» Activity: Output exactly the lines from the line that has "## Trial 3: R51Y and Y89T" through the last line of the data below, with no pictures.

Extracted records:
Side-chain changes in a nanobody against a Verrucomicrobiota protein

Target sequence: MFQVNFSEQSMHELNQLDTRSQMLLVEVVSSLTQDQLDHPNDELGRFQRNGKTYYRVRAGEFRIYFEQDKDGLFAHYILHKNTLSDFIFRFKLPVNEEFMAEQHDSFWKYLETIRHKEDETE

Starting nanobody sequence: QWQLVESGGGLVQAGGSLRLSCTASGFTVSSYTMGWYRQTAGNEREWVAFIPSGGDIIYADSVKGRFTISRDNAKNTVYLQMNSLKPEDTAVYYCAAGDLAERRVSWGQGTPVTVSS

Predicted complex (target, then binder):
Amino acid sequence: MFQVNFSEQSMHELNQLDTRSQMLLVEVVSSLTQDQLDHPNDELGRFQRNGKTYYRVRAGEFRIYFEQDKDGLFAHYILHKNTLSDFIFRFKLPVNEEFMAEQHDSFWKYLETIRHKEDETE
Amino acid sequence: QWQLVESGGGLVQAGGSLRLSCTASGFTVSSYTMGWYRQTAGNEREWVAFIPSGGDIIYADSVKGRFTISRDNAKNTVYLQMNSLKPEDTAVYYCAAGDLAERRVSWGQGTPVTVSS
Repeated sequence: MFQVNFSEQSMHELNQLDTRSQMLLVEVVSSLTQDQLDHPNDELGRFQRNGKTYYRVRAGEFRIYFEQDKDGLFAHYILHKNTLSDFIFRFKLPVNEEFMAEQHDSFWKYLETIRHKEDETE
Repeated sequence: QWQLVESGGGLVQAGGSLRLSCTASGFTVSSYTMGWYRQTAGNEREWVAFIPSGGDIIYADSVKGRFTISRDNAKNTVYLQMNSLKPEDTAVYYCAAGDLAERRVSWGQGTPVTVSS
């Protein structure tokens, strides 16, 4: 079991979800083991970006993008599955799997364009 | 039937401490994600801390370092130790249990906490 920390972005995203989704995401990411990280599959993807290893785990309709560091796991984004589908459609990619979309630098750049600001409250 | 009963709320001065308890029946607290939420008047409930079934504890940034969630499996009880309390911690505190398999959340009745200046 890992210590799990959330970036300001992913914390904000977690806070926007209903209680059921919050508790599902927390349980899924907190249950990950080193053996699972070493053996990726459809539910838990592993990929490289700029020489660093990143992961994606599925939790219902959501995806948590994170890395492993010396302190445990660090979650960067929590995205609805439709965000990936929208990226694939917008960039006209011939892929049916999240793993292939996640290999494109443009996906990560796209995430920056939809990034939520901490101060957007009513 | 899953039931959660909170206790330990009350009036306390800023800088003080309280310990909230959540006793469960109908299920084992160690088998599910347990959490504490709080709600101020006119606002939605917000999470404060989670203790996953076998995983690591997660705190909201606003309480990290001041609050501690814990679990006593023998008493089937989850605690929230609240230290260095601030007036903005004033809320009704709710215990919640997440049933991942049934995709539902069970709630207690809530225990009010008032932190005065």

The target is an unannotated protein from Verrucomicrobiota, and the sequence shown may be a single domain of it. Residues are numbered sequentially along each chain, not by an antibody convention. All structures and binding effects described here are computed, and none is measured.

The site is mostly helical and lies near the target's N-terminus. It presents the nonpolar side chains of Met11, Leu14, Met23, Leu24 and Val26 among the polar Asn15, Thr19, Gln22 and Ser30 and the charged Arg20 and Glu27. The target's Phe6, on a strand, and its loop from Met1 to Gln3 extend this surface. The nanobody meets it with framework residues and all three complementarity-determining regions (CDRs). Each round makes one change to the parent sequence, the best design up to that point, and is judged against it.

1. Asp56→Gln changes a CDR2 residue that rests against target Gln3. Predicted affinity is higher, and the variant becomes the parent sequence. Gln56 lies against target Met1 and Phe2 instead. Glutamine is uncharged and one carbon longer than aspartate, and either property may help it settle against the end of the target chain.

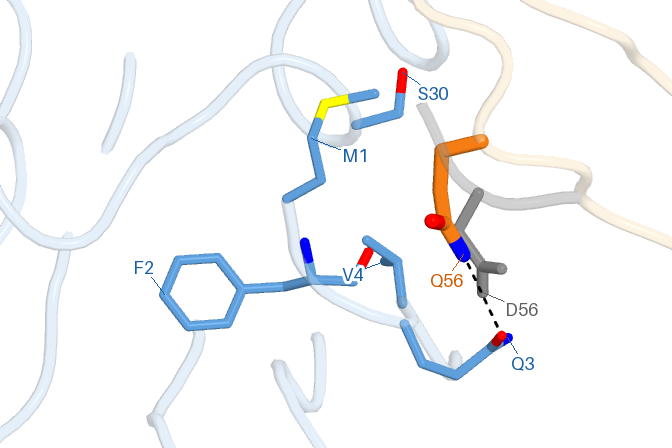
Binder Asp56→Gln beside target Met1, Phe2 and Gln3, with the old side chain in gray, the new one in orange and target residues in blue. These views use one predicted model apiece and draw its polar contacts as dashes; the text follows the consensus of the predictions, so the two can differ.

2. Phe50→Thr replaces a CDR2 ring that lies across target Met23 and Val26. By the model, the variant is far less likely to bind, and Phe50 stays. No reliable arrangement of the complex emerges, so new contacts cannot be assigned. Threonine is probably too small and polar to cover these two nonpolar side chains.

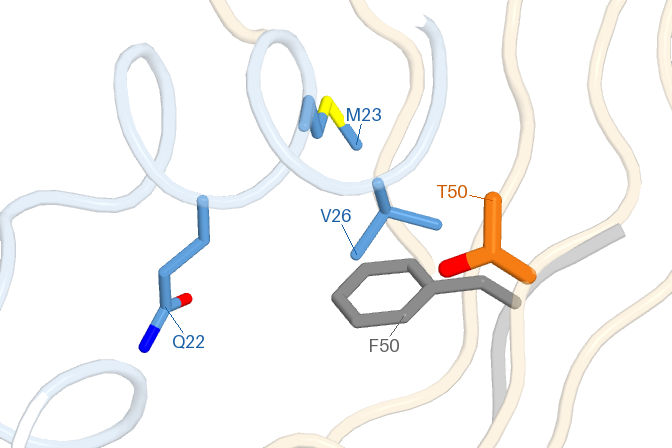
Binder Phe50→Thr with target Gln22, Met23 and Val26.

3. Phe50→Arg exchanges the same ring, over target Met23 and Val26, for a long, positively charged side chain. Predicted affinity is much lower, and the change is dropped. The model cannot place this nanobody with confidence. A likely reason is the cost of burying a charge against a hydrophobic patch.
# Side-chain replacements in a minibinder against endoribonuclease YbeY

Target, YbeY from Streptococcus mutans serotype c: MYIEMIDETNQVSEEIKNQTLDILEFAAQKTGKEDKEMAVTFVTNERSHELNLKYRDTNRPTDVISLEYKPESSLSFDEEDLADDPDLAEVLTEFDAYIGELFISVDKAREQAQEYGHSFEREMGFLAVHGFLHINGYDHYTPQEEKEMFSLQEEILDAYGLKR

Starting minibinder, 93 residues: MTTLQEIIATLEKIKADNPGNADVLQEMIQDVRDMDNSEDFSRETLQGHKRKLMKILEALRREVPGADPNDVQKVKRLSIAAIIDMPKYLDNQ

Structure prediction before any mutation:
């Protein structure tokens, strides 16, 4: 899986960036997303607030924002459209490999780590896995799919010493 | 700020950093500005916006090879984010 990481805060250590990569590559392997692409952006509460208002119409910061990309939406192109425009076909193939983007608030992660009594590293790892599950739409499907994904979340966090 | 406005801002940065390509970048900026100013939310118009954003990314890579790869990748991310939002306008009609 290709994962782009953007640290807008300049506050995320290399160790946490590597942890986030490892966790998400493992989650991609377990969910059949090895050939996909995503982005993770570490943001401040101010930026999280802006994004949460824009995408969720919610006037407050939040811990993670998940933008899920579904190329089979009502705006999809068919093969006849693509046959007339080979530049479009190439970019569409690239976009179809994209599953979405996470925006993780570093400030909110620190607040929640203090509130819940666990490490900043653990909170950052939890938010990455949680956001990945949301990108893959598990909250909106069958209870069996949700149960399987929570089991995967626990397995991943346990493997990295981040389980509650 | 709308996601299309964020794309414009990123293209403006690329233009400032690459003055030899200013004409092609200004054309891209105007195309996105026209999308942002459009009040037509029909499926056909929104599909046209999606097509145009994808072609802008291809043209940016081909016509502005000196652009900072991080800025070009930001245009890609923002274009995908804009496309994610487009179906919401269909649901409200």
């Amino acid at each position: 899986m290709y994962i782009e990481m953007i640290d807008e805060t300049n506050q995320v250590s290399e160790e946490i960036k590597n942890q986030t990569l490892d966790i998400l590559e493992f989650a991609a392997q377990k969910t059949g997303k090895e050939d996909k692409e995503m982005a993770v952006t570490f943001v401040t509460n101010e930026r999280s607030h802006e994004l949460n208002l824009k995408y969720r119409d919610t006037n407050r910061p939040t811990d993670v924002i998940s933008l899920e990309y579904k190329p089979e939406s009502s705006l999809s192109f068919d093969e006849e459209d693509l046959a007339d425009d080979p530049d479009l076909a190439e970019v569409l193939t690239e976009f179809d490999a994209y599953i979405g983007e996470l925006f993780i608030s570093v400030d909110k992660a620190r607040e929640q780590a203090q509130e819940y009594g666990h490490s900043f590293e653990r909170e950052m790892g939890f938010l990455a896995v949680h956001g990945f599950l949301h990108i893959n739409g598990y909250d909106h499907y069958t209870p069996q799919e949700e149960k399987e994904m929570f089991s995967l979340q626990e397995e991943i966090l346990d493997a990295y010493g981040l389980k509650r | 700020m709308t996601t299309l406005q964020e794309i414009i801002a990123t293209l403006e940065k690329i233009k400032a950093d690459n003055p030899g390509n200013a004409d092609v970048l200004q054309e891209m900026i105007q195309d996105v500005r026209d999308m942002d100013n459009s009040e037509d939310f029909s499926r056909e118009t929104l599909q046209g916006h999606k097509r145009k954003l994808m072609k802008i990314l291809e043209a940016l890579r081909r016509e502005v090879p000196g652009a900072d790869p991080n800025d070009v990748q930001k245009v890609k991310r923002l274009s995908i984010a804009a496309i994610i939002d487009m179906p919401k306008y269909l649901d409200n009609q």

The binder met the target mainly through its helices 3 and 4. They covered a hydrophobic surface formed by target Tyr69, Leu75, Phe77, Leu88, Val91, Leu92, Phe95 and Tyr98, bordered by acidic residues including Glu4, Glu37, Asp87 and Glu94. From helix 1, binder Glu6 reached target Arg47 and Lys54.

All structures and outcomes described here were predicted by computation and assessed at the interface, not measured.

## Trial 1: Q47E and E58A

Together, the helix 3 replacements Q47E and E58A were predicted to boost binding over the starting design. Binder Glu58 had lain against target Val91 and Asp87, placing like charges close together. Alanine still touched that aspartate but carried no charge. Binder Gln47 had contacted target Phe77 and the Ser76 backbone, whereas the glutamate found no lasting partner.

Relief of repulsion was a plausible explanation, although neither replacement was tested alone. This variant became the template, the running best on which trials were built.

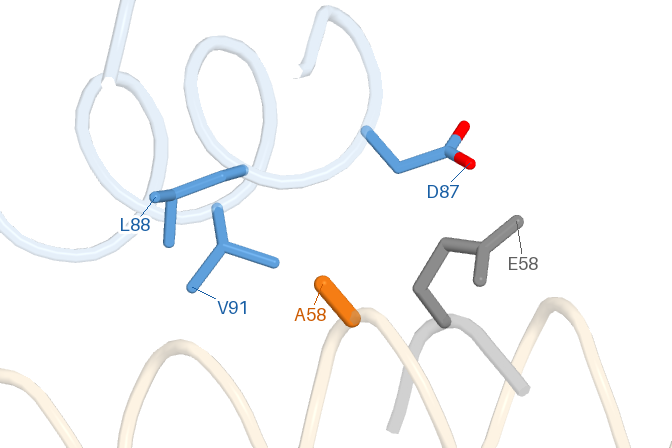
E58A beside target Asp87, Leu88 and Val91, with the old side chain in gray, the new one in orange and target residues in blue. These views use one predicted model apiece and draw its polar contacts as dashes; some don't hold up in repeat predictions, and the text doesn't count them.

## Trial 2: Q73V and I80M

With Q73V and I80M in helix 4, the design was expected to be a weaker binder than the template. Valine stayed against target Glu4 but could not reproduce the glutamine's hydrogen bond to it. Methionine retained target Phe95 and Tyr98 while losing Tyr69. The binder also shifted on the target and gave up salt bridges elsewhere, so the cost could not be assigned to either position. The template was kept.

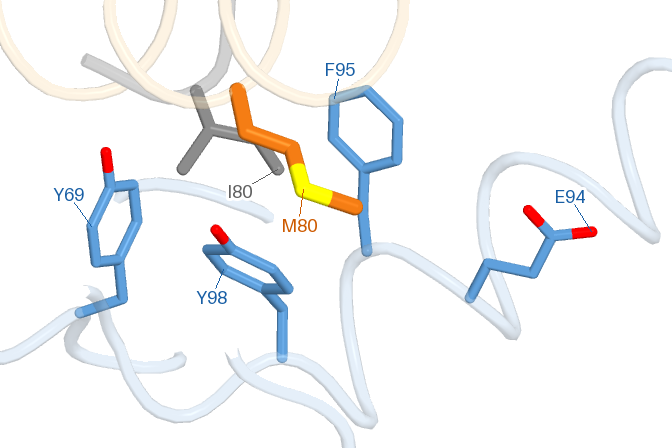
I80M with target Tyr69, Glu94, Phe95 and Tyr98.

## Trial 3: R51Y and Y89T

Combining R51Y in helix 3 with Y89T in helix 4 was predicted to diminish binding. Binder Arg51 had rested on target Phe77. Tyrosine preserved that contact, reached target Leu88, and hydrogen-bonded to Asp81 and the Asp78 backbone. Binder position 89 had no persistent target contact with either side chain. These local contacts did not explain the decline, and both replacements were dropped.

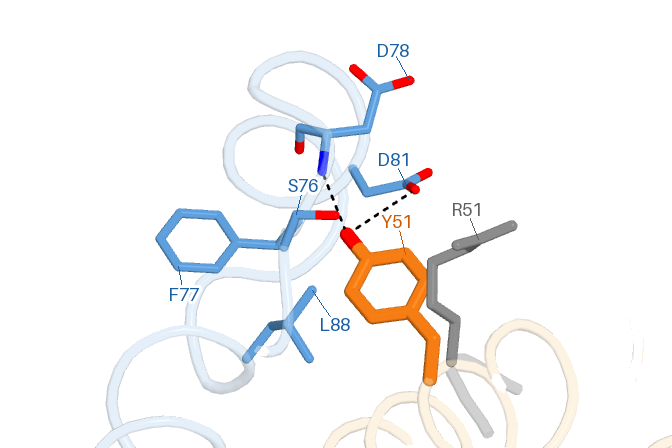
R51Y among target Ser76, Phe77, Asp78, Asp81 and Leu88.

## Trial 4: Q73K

» Task answer:
## Trial 3: R51Y and Y89T

Combining R51Y in helix 3 with Y89T in helix 4 was predicted to diminish binding. Binder Arg51 had rested on target Phe77. Tyrosine preserved that contact, reached target Leu88, and hydrogen-bonded to Asp81 and the Asp78 backbone. Binder position 89 had no persistent target contact with either side chain. These local contacts did not explain the decline, and both replacements were dropped.

R51Y among target Ser76, Phe77, Asp78, Asp81 and Leu88.

## Trial 4: Q73K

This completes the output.